So, true to my style during this portion of my life, I pulled into South Royalton, Vermont at around 3 p.m. on a week day about a month and a half later with $5 left in stash, a maxed credit card, very little gas and the name of a woman named Kate scrawled on a bar napkin. Kate was a friend of the woman from Germany, the woman who said I'd love Vermont more than any man.
I was to call Kate who lived in this totally random Vermont town with not more more than a cute square of funky shops, a law school and a meandering river running right through town. My friend in Germany promised me Kate would put me up. I called Kate, and there was no answer.

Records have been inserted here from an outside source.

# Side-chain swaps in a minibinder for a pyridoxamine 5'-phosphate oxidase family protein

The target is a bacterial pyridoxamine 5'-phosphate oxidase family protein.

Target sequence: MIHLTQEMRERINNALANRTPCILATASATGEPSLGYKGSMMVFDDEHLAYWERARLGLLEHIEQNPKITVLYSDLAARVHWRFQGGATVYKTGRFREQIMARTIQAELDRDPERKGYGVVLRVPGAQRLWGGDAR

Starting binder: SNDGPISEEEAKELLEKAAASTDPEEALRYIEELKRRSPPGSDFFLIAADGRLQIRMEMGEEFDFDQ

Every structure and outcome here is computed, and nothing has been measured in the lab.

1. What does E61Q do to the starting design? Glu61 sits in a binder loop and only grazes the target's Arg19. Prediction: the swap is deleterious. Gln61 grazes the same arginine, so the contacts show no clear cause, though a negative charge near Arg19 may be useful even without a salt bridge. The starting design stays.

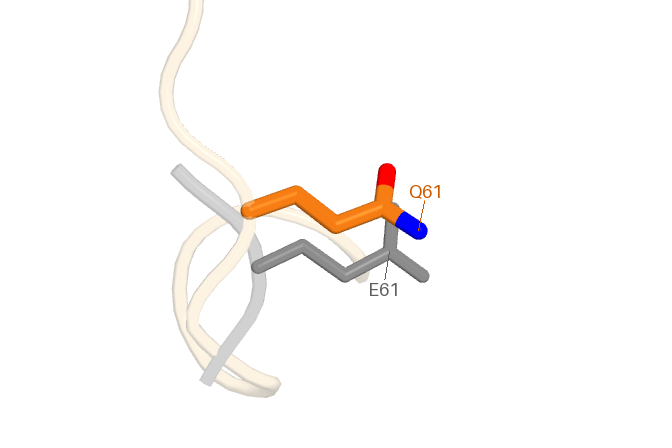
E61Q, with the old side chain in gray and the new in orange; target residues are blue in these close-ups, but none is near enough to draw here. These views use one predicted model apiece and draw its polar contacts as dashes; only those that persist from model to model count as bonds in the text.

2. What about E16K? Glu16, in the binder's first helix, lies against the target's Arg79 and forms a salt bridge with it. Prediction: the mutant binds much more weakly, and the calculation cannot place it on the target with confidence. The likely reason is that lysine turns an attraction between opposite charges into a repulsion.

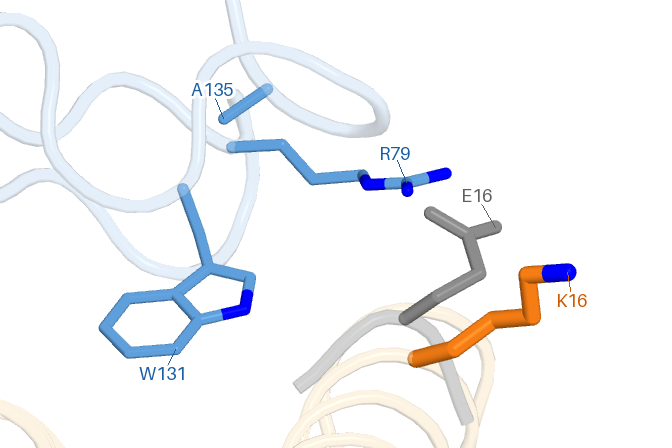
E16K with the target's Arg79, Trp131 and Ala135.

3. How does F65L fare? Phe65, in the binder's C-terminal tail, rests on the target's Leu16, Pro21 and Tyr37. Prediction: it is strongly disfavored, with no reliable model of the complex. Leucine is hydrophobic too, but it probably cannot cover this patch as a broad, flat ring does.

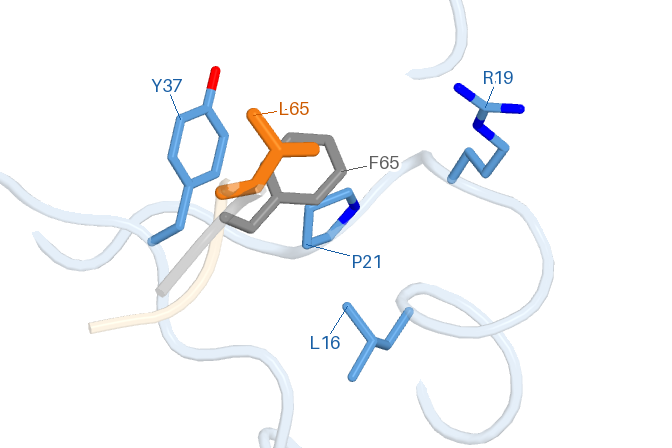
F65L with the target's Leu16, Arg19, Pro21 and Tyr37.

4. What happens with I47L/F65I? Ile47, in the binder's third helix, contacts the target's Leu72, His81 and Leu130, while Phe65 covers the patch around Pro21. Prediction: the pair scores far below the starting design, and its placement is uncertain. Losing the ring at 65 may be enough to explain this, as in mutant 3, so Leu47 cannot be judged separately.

I went to the next most appealing place. The bar. It was a friendly looking joint called The CrossRoads, sitting just across the railroad tracks from the square. There was a golden retriever laying in the sun on the deck; I saw that dog as the perfect invitation to go there and spend my last five bucks on a beer. The place wasn't yet open, but the door was (it is VT after all) and I went in and took a seat.
A guy appeared who I'd later learn owned the place. Tall, slender, with dark short hair, a defined jaw and piercing grey eyes; this guy with a thick east coast no bullshit accent and I struck up a conversation within seconds and of course, he asked me where I was from. I laughed. Did he know I was a tourist? He smiled. It's not that big of a place. He poured me a beer.
When I told S what I was doing, he didn't so much as blink twice. He listened as I told him where I'd been, then told me he'd done the same, only for years at a time just before tiring of caring for the tourists he drug around, and buying this place. S pointed out the places I'd missed, told me about how he himself had stumbled upon this place I now sat, and told me about Vermont.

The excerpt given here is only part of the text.